(583t) Stability of Mixing-Limited Patterns in Homogenous Autocatalytic Reactions

This paper presents an insight into stability of transport limited patterns that occur in isothermal homogenous autocatalytic reaction systems in tubular reactor geometries. Transport limited patterns occur when there exist large disparities between the timescale of reaction and those of diffusion and convection. Autocatalytic reactions being extremely fast naturally permit such pattern formation. The dynamics of transport limited pattern formation [1] and the effect of different transport and reaction parameters on their structure and temporal evolution [2], [3] are well understood. In this paper, we investigate the stability of such patterned states.  A patterned state is continuously under the effect of diffusion which ensures its eventual washout. Thus, conventional methods applicable for static steady systems cannot be directly used for studying the stability of a pattern, which is an evolving dynamic state. We define stability as persistence of a patterned state for two to three reactor residence times, and suitably extend bifurcation analysis of base or un-patterned steady states to dynamic, continuously evolving states. We employ a spatially averaged and regularized, low dimensional version of the complete 3-D convection-diffusion-reaction (CDR) equation that describes the spatio-temporal evolution of a pattern. It has been shown [4] that the spatial averaging (based on the Liapunov-Schmidt scheme of classical Bifurcation theory) reduces the model dimension and yet retains all relevant physics of the dimension averaged out, by preserving suitable parameters. Further, regularization increases the region of validity and accuracy of the model [1].  

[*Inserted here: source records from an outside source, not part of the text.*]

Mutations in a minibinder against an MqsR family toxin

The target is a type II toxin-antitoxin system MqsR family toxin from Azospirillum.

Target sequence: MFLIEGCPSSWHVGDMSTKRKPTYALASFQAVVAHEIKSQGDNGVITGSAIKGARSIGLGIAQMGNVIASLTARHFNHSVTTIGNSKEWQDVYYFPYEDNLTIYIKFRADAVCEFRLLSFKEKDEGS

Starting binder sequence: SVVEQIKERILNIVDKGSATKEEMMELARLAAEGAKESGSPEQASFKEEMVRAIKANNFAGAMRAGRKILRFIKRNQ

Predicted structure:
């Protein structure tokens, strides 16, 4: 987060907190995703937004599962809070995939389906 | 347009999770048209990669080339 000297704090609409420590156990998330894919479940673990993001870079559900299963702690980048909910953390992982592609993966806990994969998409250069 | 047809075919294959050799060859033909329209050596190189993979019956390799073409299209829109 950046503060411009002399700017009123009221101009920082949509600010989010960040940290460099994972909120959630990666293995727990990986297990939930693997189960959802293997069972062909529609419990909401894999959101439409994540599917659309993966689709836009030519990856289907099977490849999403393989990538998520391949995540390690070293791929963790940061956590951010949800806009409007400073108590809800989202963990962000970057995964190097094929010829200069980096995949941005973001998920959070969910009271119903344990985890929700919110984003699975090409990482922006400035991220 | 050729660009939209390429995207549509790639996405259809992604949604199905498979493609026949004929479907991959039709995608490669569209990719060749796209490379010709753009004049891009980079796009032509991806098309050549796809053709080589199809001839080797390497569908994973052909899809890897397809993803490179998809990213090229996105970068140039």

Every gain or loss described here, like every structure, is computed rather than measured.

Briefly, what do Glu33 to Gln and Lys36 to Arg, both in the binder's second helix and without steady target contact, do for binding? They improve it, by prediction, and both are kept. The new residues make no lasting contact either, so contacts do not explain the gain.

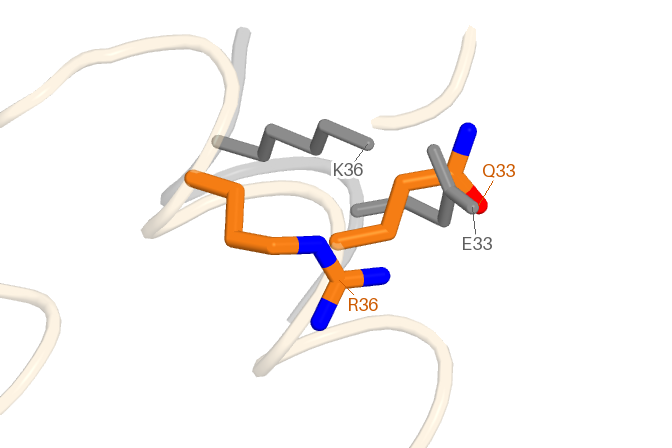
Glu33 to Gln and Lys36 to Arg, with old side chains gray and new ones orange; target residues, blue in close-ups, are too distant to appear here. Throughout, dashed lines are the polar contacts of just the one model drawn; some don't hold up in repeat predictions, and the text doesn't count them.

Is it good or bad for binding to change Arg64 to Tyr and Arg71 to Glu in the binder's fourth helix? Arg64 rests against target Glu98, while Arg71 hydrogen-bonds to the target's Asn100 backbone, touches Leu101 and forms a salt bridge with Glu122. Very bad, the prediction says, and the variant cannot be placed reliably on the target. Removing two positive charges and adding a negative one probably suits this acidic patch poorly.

In this paper, we study a co-dimension 1 bifurcation of the dynamic patterned state with Damkohler number as parameter and generate limit points. The state of a pattern toggles between stable and unstable every-time the S-shaped bifurcation diagram takes a turn at a limit point. Thus a patterned state with an odd number of limit points is stable whereas one with an even number of limit points is unstable. We cast this statement mathematically and establish the number of limit points as a function of space and time. This enables us to create false color images depicting the zones of stability and instability in contrast, and we call them stability maps. Our analysis reveals that instability spreads continuously across the 2-D circular geometry of the pattern. This helps us to understand the exact nature of decay of the patterned state. We find that the dynamics of the spread of instability in a pattern is not similar to the temporal evolution of the pattern itself. From here we conjecture that the decay nature of a pattern may be uniquely correlated with the mode number of the eigenfunction that is used as a perturbation to excite the base state into pattern formation. The maps make it possible to determine the most stable state during the time evolution of a pattern given its initial parameters and we demonstrate this by considering test cases of different mode numbers. This leads us to study the effect of the mode number on stability.

[1] Gupta A., Chakraborty S., Linear stability analysis of high and low dimensional models for describing mixing limited pattern formation in homogenous autocatalytic reactions. Chemical Engineering Journal 145(3) (2009) 399-411

[2] Chaudhury A., Chakraborty S, Dynamic simulation of mixing limited symmetric and asymmetric patterns in homogenous autocatalytic reactors. Industrial and Engineering Chemistry Research, 49(21) (2010) 10517-23

[3] Chaudhury A., Chakraborty S, Dynamics of mixing limited pattern formation in nonisothermal  homogenous autocatalytic reactors: A low dimensional computational analysis. Industrial and Engineering Chemistry Research, 50(8) (2011) 4335-43

[4] Chakraborty S., Balakotaiah V., Low dimensional models for describing mixing effects in laminar flow tubular reactors. Chemical Engineering Science, 57 (2002) 2545-2564.